RECORD SET:
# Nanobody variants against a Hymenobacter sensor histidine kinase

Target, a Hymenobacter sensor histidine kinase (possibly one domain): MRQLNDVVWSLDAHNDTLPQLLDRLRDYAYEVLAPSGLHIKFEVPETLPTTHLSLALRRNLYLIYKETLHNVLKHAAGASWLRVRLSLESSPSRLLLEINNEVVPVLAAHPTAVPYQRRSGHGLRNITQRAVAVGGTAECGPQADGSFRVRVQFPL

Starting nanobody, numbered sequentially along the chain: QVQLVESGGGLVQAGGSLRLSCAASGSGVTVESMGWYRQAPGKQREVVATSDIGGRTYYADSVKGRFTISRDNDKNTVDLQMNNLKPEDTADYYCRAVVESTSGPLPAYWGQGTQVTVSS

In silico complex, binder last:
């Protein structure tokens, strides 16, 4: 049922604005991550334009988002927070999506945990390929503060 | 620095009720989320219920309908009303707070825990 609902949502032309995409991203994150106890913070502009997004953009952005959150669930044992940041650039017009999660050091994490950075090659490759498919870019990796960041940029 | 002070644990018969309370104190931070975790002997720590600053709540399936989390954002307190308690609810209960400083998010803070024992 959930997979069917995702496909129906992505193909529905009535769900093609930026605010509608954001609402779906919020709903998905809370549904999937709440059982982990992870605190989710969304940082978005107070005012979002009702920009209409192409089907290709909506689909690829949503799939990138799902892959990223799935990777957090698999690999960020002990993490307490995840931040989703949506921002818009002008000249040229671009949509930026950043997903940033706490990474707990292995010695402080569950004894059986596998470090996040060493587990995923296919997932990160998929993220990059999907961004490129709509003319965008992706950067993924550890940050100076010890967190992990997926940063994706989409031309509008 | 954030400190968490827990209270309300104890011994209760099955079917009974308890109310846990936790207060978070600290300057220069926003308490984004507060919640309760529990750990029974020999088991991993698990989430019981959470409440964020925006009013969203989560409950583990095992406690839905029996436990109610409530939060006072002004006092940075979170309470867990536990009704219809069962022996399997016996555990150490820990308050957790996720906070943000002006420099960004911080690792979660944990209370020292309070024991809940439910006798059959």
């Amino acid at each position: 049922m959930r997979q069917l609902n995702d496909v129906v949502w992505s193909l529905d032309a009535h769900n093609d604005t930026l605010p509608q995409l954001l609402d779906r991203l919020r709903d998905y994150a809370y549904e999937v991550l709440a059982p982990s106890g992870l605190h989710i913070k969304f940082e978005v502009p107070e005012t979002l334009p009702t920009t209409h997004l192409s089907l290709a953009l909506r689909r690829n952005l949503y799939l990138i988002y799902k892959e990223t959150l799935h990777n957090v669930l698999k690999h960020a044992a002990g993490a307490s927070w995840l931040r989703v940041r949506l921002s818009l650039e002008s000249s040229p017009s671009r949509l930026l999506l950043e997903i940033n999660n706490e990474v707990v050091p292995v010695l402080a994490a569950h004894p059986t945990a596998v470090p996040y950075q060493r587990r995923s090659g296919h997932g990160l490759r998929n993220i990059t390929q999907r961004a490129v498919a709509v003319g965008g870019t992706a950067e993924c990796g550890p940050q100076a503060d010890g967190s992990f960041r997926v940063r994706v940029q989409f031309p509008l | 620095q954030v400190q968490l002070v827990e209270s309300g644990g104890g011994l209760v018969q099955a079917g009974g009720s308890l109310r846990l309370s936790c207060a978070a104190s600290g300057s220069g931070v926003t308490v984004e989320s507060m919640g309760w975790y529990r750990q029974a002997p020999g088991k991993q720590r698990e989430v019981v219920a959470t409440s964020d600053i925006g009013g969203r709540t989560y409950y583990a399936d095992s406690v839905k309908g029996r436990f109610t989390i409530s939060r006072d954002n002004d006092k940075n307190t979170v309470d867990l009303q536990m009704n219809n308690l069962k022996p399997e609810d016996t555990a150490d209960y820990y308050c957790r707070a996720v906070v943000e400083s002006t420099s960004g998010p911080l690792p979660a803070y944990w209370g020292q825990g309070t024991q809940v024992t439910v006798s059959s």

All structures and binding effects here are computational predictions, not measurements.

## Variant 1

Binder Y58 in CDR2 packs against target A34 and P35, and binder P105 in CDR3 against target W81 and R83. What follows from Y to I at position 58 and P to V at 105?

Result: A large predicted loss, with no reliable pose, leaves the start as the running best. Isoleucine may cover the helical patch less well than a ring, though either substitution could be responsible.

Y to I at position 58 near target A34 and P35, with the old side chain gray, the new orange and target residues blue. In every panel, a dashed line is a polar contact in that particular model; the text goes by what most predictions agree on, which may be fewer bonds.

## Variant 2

EXERCISE OBJECTIVE: Report every line above that has the string "against" in it.

RESPONSE BELOW:
# Nanobody variants against a Hymenobacter sensor histidine kinase
Binder Y58 in CDR2 packs against target A34 and P35, and binder P105 in CDR3 against target W81 and R83. What follows from Y to I at position 58 and P to V at 105?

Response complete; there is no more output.